Marc Shulman -- Guitar

"I use Pensa Suhr guitars. John Suhr is the in-house luthier at Rudy's Music Stop on 48th Street New York and Rudy Pensa is the owner. He has a real gift for the way they are set up. and they are active EMG pickups. I have the rembolo system blocked off, it's a traditional Fender-styled bridge, but I have them blocked off so it's stabilized. When you have the springs hooked up the the remolo blocked there's a natural reverb and the tension on the strings is better.

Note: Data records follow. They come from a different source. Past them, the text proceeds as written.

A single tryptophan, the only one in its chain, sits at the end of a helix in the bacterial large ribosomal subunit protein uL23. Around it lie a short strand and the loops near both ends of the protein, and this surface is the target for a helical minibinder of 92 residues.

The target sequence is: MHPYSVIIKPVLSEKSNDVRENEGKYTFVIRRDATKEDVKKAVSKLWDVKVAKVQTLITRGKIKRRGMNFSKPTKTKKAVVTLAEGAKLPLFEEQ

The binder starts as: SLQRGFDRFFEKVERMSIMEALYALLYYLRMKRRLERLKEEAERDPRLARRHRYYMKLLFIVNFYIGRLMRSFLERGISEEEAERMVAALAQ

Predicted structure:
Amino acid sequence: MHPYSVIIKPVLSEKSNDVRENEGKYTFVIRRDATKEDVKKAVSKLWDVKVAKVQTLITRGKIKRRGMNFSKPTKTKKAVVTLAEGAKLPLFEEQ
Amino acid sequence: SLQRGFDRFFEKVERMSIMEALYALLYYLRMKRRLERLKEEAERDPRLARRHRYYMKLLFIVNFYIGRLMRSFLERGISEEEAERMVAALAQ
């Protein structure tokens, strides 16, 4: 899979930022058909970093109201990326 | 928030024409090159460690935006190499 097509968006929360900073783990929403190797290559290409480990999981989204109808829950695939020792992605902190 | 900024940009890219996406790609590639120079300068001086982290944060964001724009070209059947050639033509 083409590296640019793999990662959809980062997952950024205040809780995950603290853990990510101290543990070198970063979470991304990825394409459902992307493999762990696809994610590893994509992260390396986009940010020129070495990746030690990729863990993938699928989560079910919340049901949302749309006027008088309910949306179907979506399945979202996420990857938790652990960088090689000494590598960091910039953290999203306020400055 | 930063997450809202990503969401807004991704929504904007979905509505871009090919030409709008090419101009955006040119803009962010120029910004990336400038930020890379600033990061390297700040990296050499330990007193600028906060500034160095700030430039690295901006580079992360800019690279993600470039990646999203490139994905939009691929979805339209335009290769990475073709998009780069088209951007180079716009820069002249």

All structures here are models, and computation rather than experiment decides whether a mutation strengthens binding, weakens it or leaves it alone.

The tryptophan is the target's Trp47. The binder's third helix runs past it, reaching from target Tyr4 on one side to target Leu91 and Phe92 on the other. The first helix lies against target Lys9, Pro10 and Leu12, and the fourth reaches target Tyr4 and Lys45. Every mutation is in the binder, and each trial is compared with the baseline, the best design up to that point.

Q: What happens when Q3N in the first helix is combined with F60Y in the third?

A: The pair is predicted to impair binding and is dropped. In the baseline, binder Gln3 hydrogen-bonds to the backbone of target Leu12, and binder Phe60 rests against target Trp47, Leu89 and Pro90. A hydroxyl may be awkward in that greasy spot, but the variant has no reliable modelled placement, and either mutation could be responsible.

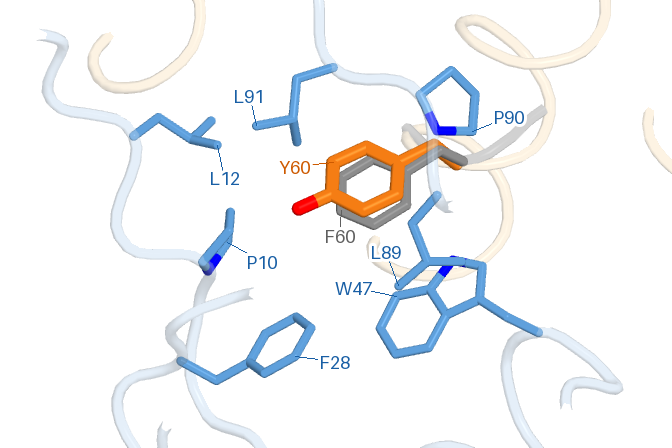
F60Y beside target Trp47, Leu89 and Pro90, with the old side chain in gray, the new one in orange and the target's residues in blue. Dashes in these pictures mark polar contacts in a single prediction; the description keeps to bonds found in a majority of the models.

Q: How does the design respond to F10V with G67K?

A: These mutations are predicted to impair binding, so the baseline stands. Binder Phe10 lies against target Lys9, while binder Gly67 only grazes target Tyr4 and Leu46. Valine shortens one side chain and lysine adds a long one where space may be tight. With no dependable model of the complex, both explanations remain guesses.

I use an MXR Dyna-Comp compressor into a Roland CV-2 chorus until which I use effectively as a Lesley simulator. It's an old analogue unit, and it's very noisy. That goes into a Boss overdrive pedal which is used for Cracking and Pilgrimage. Everything goes into a volume pedal and a pair of James Demeter amplifiers. It was custom made and it's essentially an integrated amp, amp and pre-amp, with an effects loop and an auxiliary slave amp, so it's 75 watts a sie. In the loop I have a Korg A3 multi-fx processor and a Lexicon LX5 reverb, and an open backed 12" Mesa Boogie cabinets.

"I use a tiple, a small 10-string instrument, on Tired Of Sleeping. It's tuned like a guitar except it has a cop on the fifth fret so the highest string is an open A. It's made by Martin and this particular Tiple is about 50 or 60 years old. Fishman transducers made a lovely pickup for the bridge."